Daher befinden wir uns in einer merkwürdigen Position voller Widersprüche. Die Kommission sagt, sie habe Artikel 7 der AVMRL deswegen gestrichen, da das EGB (vielleicht eines Tages) Barrierefreiheit abdecken werde. Der Kulturausschuss des Parlaments sagt, das EGB solle nicht die Barrierefreiheit audiovisueller Mediendienste abdecken, da diese durch die AVMDRL abgedeckt werden!!

Am 13. Juli wird der Kulturausschuss über seinen Meinungsentwurf zum EGB abstimmen, sodass die EBU sich vorher erneut mit Abgeordneten des Ausschusses treffen wird.

Am 15. Juni hatte die EBU auch ein nützliches Treffen mit Vertretern des Hauptsprechers des Binnenmarktausschusses, dem Europaabgeordneten Robert Rochefort (Frankreich, ALDE Gruppe). Wir werden sicherstellen, dass wir Herrn Rocheforts Büro dabei helfen, die Notwendigkeit eines EGB nachzuvollziehen, während die Arbeit am Gesetz weitergeht.

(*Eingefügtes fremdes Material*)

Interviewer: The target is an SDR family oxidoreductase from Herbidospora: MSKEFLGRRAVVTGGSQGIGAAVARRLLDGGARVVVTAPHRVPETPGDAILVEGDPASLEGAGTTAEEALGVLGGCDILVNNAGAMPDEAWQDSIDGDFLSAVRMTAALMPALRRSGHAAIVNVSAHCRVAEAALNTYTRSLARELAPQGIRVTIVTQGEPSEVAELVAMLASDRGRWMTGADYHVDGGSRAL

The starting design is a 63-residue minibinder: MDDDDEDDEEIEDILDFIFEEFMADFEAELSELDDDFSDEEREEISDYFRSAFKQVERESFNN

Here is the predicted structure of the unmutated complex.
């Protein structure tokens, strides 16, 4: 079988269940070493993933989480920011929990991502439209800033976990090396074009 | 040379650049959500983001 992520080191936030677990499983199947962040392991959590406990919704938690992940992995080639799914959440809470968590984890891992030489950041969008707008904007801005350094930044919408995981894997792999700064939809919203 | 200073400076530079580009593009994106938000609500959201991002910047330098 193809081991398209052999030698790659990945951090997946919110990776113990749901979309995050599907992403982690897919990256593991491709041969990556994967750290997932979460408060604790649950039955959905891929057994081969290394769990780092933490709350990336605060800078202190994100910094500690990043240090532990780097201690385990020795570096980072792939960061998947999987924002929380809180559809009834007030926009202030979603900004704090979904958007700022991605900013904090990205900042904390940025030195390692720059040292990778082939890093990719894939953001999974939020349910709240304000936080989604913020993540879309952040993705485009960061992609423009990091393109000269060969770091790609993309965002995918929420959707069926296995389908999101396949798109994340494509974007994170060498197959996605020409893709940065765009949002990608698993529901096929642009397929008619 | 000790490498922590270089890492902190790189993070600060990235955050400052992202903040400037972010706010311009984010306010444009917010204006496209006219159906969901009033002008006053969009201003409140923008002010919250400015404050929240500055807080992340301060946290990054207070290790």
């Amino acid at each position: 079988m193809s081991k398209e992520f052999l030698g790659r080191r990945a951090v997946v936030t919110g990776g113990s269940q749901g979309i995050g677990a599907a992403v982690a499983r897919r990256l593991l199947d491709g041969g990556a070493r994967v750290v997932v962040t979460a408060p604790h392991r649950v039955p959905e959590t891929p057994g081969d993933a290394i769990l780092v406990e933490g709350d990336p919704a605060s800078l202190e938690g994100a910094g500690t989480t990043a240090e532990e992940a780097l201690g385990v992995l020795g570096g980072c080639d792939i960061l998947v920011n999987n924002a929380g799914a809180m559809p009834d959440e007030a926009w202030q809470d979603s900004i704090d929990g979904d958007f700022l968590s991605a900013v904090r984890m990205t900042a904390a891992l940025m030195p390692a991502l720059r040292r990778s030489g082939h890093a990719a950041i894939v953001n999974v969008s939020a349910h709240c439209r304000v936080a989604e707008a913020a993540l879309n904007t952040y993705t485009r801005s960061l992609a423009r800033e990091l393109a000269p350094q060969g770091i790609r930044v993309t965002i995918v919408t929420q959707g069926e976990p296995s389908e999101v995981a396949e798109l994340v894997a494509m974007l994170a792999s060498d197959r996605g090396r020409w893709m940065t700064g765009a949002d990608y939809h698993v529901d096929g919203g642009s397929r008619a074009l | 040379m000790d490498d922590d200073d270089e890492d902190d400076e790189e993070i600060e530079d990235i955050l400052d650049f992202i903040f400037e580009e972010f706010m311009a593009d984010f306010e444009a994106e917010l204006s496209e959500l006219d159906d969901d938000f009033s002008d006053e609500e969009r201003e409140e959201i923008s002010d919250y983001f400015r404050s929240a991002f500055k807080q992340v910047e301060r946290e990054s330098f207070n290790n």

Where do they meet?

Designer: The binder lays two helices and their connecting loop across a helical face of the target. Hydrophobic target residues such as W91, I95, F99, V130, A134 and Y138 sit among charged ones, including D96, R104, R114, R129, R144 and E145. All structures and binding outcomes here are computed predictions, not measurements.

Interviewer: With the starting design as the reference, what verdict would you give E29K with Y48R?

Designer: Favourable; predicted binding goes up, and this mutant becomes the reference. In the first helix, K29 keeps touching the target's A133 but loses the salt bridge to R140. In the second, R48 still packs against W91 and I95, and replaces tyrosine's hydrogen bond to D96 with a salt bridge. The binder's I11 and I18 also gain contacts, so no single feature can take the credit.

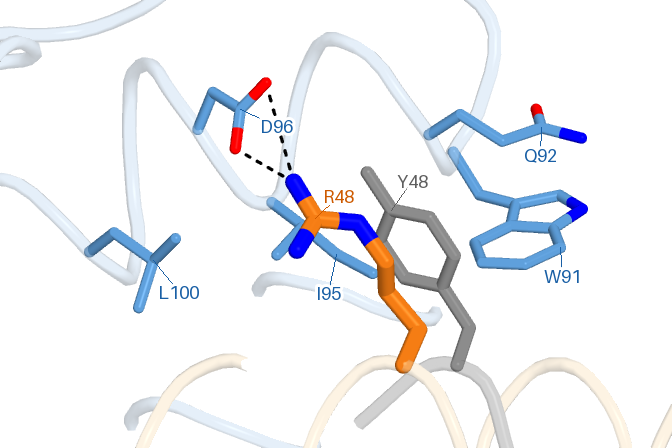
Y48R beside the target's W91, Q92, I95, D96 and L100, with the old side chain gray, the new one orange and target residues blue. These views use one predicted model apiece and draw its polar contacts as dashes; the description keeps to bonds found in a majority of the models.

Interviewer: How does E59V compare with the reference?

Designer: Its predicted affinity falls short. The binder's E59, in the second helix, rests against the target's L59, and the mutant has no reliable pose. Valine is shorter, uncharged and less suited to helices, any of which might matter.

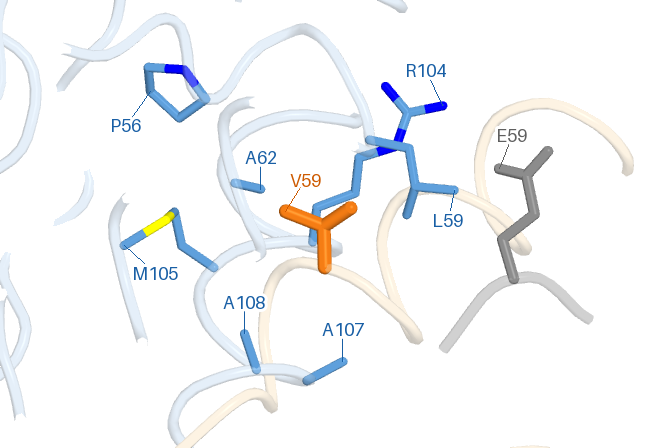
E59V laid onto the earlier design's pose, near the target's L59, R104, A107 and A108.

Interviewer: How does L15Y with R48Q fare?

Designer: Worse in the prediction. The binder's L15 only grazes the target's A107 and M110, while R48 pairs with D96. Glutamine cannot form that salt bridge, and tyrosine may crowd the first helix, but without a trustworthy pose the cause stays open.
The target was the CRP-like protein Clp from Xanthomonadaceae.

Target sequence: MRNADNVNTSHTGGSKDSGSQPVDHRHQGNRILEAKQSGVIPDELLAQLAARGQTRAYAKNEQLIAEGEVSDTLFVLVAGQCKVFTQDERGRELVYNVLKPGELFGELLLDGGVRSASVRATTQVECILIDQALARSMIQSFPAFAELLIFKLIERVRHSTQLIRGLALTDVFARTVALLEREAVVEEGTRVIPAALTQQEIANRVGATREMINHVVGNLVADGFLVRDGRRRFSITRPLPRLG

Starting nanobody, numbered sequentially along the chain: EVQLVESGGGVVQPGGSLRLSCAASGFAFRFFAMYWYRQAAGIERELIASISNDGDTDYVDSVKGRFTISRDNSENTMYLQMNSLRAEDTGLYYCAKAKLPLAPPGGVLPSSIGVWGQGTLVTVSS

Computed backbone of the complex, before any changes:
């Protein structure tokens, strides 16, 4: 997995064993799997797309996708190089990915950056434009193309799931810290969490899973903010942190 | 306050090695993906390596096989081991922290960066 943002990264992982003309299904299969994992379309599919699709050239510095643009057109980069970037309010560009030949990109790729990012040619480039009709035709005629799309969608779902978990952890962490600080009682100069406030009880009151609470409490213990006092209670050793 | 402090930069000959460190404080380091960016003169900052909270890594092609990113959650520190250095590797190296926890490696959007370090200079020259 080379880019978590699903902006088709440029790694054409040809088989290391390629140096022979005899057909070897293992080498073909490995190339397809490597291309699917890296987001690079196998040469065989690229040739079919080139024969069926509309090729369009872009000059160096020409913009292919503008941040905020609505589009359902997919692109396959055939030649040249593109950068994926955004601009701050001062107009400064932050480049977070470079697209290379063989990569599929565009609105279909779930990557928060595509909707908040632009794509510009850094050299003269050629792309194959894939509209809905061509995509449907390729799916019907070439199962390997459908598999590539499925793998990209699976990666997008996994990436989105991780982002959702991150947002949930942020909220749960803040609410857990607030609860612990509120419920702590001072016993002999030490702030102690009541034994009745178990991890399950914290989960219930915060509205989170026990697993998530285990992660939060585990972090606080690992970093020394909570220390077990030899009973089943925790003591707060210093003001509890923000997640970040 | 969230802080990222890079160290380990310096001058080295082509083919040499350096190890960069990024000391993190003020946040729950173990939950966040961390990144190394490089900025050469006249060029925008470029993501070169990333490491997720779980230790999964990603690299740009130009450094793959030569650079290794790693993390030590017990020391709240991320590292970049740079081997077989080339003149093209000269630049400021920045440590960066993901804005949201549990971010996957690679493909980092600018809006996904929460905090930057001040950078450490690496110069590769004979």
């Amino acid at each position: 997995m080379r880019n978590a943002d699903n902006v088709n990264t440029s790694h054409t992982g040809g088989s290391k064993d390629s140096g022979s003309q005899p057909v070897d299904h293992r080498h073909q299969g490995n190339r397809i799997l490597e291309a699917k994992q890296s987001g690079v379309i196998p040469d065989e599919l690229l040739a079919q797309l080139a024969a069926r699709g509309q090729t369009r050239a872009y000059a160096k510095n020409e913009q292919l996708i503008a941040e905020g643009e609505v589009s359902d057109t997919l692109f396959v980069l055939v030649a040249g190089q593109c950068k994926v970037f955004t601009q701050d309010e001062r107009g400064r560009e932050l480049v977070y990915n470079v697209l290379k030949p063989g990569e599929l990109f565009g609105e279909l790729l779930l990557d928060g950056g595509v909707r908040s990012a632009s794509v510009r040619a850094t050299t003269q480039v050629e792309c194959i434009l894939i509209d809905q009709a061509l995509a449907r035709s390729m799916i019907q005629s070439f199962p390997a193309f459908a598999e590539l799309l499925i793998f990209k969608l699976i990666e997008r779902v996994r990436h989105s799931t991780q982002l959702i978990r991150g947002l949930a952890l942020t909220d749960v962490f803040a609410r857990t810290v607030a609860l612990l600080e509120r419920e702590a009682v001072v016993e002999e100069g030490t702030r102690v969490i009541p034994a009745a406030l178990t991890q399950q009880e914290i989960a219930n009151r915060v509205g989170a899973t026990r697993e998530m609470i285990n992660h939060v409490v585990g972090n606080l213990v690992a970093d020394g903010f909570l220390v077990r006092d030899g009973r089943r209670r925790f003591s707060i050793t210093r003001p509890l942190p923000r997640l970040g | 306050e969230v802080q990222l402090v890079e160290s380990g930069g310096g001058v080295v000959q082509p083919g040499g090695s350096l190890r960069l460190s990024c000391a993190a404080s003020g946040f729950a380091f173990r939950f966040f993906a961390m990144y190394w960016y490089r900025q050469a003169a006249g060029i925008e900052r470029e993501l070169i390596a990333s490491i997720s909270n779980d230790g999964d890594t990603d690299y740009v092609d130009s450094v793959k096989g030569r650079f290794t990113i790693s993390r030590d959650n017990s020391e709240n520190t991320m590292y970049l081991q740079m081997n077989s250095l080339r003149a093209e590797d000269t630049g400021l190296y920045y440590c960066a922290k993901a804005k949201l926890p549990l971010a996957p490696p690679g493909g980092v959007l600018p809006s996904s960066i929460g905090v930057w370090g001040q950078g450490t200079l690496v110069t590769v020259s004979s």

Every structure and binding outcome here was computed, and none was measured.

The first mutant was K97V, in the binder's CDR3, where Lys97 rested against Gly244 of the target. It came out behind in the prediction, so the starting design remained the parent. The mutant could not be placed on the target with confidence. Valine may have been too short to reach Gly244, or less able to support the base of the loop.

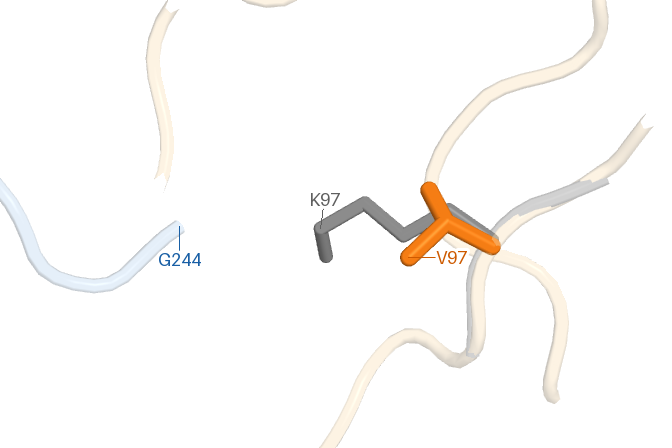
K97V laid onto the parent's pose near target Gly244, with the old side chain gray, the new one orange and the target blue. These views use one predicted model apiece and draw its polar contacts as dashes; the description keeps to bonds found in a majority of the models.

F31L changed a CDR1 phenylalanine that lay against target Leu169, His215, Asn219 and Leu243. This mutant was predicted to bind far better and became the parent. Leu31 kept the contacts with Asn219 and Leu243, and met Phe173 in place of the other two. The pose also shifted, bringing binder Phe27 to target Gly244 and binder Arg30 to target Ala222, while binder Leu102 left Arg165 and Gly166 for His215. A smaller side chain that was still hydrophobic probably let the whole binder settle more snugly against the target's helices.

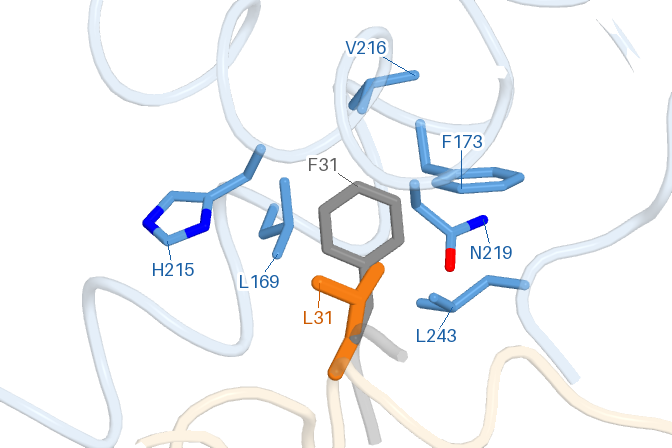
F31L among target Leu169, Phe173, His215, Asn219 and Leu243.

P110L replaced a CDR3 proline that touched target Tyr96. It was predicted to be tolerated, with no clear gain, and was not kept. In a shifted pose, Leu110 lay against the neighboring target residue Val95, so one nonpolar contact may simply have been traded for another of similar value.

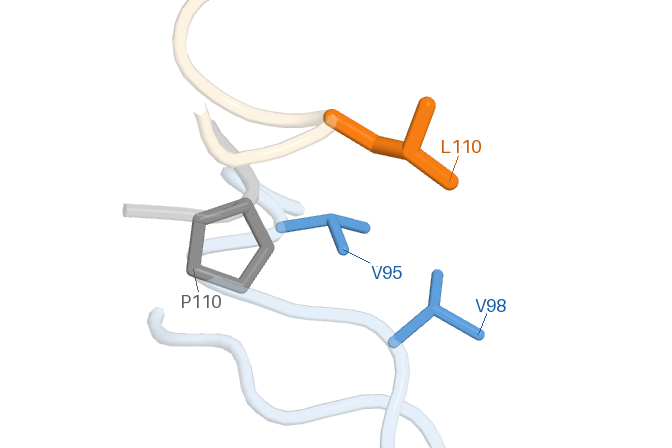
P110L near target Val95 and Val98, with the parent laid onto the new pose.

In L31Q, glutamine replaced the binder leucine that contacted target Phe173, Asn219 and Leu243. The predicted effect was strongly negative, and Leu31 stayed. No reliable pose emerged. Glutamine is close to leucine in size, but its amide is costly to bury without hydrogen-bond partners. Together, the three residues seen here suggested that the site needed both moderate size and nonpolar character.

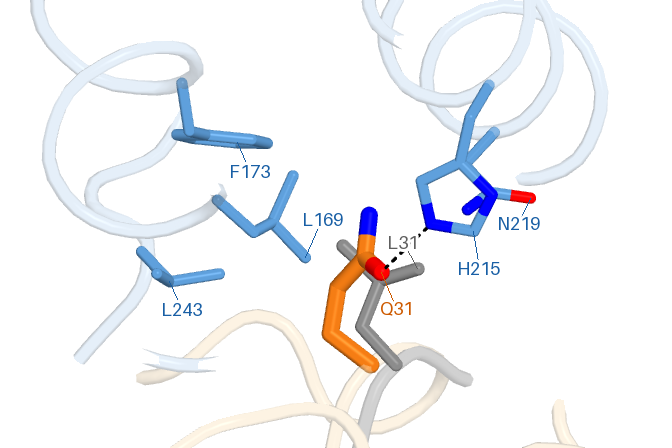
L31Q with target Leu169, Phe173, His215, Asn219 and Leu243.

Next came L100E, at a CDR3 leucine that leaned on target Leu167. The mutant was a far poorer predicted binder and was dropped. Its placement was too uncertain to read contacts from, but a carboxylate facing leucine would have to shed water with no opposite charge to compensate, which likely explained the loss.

Einige Unternehmerorganisationen haben sich gegen ein EGB ausgesprochen, z. B. Business Europe. Die EBU hatte jedoch eine interessante Diskussion über die vorgeschlagene Richtlinie mit DigitalEurope (DE), der Organisation, die die europäische IKT-Industrie vertritt. Wir können jetzt die Argumentation von DE besser nachvollziehen. DE sagt, man unterstütze eine Art EGB, wobei sie in Wahrheit Bedenken über die meisten Bestandteile des aktuellen Vorschlags hat.

Es gibt also noch eine Menge Arbeit zu tun, bevor das EGB Realität und ein Starkes, nützliches neues Gesetz werden kann. Im Herbst beginnt der sehr arbeitsreiche Legislationsprozess im EU-Parlament, wobei es beim Binnenmarktausschuss (unter anderem) richtig zur Sache gehen wird.

Trotz der Herausforderungen und regelrechter offener Opposition aus einigen Lagern hat die EBU immer rekordverdächtige Erfolge verzeichnet, wenn es darum ging, beharrliche und leidenschaftliche Kampagnen durchzuführen. Wir wissen alle um den großen Bedarf eines EGB. Es gibt noch immer viel zu viele Barrieren in der EU für Blinde, Sehbehinderte sowie andere Menschen mit Behinderungen. Wir haben schlagende Argumente, die wir für dieses Gesetz vorbringen müssen. Die kommenden Monate sind eine wichtige Zeit, um eben dies auch zu tun!